Exercise requirements:
Every entry is to be returned exactly as it stands; the pictures are to be dropped.

Data:

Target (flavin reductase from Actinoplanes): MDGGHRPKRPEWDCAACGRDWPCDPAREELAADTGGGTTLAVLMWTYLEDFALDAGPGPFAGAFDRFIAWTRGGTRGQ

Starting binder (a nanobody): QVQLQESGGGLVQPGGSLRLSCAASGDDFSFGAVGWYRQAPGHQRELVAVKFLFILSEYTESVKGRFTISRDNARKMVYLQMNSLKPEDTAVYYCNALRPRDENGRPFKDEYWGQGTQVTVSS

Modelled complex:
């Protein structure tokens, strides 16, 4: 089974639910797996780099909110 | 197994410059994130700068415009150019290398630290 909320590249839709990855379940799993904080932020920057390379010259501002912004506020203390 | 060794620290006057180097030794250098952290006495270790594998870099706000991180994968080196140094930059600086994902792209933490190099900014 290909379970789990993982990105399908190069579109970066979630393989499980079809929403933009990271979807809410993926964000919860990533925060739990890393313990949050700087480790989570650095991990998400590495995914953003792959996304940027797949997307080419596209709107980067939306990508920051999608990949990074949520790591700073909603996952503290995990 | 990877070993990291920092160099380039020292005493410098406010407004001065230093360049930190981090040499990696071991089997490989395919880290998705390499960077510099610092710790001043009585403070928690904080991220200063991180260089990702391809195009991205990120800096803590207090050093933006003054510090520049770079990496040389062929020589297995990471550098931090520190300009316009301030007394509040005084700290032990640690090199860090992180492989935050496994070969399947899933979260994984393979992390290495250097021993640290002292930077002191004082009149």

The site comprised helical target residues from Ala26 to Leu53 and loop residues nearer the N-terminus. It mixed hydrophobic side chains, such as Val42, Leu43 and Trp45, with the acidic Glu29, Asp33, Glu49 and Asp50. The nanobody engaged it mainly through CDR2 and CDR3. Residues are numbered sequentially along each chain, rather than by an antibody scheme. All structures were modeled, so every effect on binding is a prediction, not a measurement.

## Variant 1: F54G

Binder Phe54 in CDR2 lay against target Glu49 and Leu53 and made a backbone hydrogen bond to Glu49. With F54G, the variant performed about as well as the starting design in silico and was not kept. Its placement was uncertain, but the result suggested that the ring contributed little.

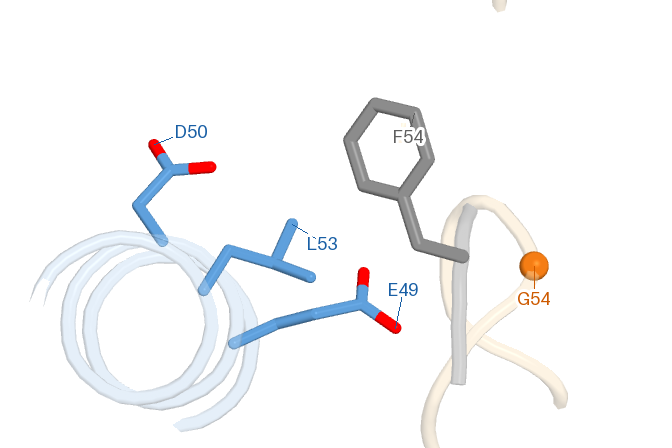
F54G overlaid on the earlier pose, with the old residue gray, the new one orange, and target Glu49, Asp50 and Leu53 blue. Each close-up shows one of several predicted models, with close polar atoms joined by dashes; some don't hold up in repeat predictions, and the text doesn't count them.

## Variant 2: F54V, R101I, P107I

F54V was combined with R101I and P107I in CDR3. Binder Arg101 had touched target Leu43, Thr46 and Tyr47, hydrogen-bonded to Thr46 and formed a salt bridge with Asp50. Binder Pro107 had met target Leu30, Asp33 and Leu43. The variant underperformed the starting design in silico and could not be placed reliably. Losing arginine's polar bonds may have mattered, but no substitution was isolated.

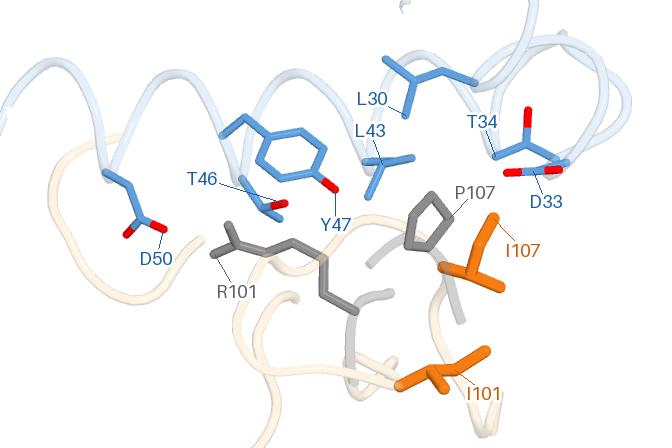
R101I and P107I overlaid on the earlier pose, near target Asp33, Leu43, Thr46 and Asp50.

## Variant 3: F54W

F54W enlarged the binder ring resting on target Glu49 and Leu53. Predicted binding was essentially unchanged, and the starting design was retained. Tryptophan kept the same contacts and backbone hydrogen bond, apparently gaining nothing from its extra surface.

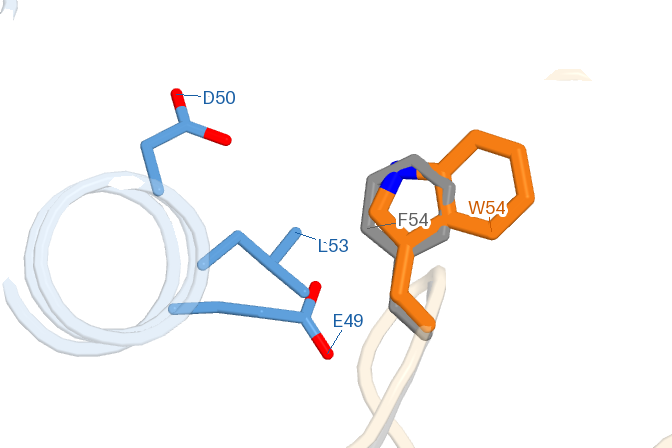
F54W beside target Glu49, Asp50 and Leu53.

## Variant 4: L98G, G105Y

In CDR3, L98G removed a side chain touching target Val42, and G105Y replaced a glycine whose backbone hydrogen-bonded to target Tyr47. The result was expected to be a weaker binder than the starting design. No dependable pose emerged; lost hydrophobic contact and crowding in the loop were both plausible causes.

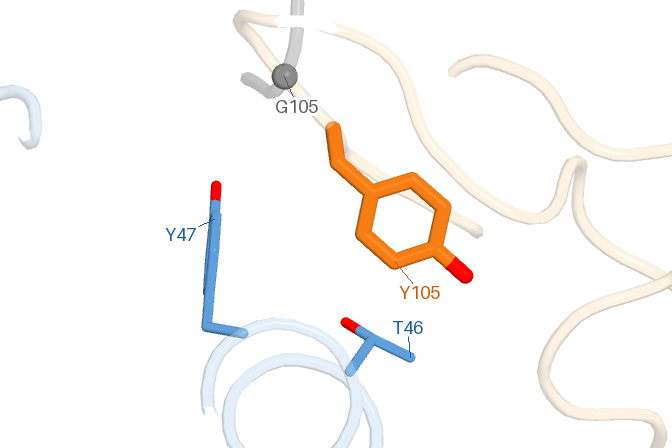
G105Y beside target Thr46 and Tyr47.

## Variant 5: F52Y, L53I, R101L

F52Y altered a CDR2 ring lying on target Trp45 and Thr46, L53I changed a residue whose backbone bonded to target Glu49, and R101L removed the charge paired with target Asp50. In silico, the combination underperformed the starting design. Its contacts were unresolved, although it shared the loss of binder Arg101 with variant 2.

Task output:
Target (flavin reductase from Actinoplanes): MDGGHRPKRPEWDCAACGRDWPCDPAREELAADTGGGTTLAVLMWTYLEDFALDAGPGPFAGAFDRFIAWTRGGTRGQ

Starting binder (a nanobody): QVQLQESGGGLVQPGGSLRLSCAASGDDFSFGAVGWYRQAPGHQRELVAVKFLFILSEYTESVKGRFTISRDNARKMVYLQMNSLKPEDTAVYYCNALRPRDENGRPFKDEYWGQGTQVTVSS

Modelled complex:
């Protein structure tokens, strides 16, 4: 089974639910797996780099909110 | 197994410059994130700068415009150019290398630290 909320590249839709990855379940799993904080932020920057390379010259501002912004506020203390 | 060794620290006057180097030794250098952290006495270790594998870099706000991180994968080196140094930059600086994902792209933490190099900014 290909379970789990993982990105399908190069579109970066979630393989499980079809929403933009990271979807809410993926964000919860990533925060739990890393313990949050700087480790989570650095991990998400590495995914953003792959996304940027797949997307080419596209709107980067939306990508920051999608990949990074949520790591700073909603996952503290995990 | 990877070993990291920092160099380039020292005493410098406010407004001065230093360049930190981090040499990696071991089997490989395919880290998705390499960077510099610092710790001043009585403070928690904080991220200063991180260089990702391809195009991205990120800096803590207090050093933006003054510090520049770079990496040389062929020589297995990471550098931090520190300009316009301030007394509040005084700290032990640690090199860090992180492989935050496994070969399947899933979260994984393979992390290495250097021993640290002292930077002191004082009149």

The site comprised helical target residues from Ala26 to Leu53 and loop residues nearer the N-terminus. It mixed hydrophobic side chains, such as Val42, Leu43 and Trp45, with the acidic Glu29, Asp33, Glu49 and Asp50. The nanobody engaged it mainly through CDR2 and CDR3. Residues are numbered sequentially along each chain, rather than by an antibody scheme. All structures were modeled, so every effect on binding is a prediction, not a measurement.

## Variant 1: F54G

Binder Phe54 in CDR2 lay against target Glu49 and Leu53 and made a backbone hydrogen bond to Glu49. With F54G, the variant performed about as well as the starting design in silico and was not kept. Its placement was uncertain, but the result suggested that the ring contributed little.

F54G overlaid on the earlier pose, with the old residue gray, the new one orange, and target Glu49, Asp50 and Leu53 blue. Each close-up shows one of several predicted models, with close polar atoms joined by dashes; some don't hold up in repeat predictions, and the text doesn't count them.

## Variant 2: F54V, R101I, P107I

F54V was combined with R101I and P107I in CDR3. Binder Arg101 had touched target Leu43, Thr46 and Tyr47, hydrogen-bonded to Thr46 and formed a salt bridge with Asp50. Binder Pro107 had met target Leu30, Asp33 and Leu43. The variant underperformed the starting design in silico and could not be placed reliably. Losing arginine's polar bonds may have mattered, but no substitution was isolated.

R101I and P107I overlaid on the earlier pose, near target Asp33, Leu43, Thr46 and Asp50.

## Variant 3: F54W

F54W enlarged the binder ring resting on target Glu49 and Leu53. Predicted binding was essentially unchanged, and the starting design was retained. Tryptophan kept the same contacts and backbone hydrogen bond, apparently gaining nothing from its extra surface.

F54W beside target Glu49, Asp50 and Leu53.

## Variant 4: L98G, G105Y

In CDR3, L98G removed a side chain touching target Val42, and G105Y replaced a glycine whose backbone hydrogen-bonded to target Tyr47. The result was expected to be a weaker binder than the starting design. No dependable pose emerged; lost hydrophobic contact and crowding in the loop were both plausible causes.

G105Y beside target Thr46 and Tyr47.

## Variant 5: F52Y, L53I, R101L

F52Y altered a CDR2 ring lying on target Trp45 and Thr46, L53I changed a residue whose backbone bonded to target Glu49, and R101L removed the charge paired with target Asp50. In silico, the combination underperformed the starting design. Its contacts were unresolved, although it shared the loss of binder Arg101 with variant 2.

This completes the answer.